The Bureau of Labor Statistics on Friday reported the United States economy added 275,000 jobs in February—far exceeding expectations. Unemployment increased to 3.9% from 3.7%.
February was the second-straight month showing better-than-expected growth in the U.S. economy in the jobs report. (January’s number was revised downward by more than 100,000 jobs.) This month, job gains happened across all sectors of the economy—from healthcare to government to transportation and warehousing.
Looking back, the job gains for the first two months of 2024 are about 35% lower than the first two months of 2023. That, paired with slower wage growth and a slight increase in the unemployment rate, are all positive signs for overall inflation continuing to cool, says Lawrence Dearth, Insight Global’s President of Recruiting.

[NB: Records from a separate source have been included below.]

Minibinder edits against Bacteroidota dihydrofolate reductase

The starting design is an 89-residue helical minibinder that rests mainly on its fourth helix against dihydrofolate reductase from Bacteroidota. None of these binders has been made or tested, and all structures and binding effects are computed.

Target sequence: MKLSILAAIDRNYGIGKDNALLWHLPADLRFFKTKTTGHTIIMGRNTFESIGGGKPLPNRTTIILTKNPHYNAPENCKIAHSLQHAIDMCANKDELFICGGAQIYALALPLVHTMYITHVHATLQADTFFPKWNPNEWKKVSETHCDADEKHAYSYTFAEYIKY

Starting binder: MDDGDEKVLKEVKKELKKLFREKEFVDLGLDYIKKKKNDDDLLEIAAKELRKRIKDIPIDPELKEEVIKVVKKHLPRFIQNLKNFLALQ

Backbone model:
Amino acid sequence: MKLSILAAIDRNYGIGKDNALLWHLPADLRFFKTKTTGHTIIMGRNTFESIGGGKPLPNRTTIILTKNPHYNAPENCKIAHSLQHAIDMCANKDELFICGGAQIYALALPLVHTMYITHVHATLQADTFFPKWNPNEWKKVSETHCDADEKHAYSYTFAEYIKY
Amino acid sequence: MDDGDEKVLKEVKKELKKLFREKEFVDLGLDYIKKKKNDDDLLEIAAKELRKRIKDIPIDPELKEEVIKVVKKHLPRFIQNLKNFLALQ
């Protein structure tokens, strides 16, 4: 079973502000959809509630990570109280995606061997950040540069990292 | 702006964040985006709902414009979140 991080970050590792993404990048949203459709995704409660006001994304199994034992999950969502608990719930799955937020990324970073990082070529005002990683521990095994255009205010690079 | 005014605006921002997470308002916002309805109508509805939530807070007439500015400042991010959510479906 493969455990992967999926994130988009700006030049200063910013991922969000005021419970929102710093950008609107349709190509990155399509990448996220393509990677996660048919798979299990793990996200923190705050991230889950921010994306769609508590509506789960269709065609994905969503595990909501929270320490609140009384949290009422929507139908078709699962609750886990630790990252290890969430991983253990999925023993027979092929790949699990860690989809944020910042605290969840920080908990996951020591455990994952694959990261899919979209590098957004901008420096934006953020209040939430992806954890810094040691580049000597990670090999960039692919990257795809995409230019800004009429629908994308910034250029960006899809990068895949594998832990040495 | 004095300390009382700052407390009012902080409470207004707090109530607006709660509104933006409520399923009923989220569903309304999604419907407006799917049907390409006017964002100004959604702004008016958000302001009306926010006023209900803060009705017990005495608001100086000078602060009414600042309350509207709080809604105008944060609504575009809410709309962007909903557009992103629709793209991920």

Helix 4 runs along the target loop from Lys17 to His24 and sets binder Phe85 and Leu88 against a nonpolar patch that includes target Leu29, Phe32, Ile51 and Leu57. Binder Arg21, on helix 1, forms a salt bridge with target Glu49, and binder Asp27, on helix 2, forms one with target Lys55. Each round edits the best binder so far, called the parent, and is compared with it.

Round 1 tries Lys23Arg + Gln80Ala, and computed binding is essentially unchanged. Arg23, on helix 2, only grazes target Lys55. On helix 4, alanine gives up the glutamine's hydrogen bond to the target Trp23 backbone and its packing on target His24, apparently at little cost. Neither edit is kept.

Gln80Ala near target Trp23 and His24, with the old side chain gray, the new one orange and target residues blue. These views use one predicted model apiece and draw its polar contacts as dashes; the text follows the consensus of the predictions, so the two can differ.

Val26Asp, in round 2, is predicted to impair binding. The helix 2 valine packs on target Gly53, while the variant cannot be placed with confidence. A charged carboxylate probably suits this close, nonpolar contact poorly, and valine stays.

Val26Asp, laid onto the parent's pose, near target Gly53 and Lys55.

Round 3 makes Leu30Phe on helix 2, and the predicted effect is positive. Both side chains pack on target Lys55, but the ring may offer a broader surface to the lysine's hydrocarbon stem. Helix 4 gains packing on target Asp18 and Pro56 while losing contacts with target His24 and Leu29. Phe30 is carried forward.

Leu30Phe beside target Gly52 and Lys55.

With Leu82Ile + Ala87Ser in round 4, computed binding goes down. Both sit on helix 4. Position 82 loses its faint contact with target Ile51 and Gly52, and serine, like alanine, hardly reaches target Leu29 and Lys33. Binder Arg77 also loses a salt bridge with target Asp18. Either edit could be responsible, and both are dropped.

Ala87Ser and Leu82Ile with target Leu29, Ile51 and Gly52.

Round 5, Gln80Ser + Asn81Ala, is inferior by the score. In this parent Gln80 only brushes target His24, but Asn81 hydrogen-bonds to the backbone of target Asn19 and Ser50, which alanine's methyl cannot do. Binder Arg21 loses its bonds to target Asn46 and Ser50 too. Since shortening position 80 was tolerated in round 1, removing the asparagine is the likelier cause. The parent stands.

“The jobs report can send some mixed signals at times, but what’s important to see is how we’re doing year over year and how things are trending,” Dearth said.
“It’s a good sign that the things the economy needs to slow down (wage growth) are slowing down, and things that you want to see pick up or maintain speed (job gains) are moving.”
Some other important economic data released over the last week include:
- Job openings decreased slightly from December to January but remained high at 8.9 million.
- Hire rates, separation rates, and layoff rates are all about the same from December to January—and they were all around pre-pandemic rates.
- Hours worked (0.1 increase) and hourly earnings (5 cents) both rose slightly, but both were lower than expectations.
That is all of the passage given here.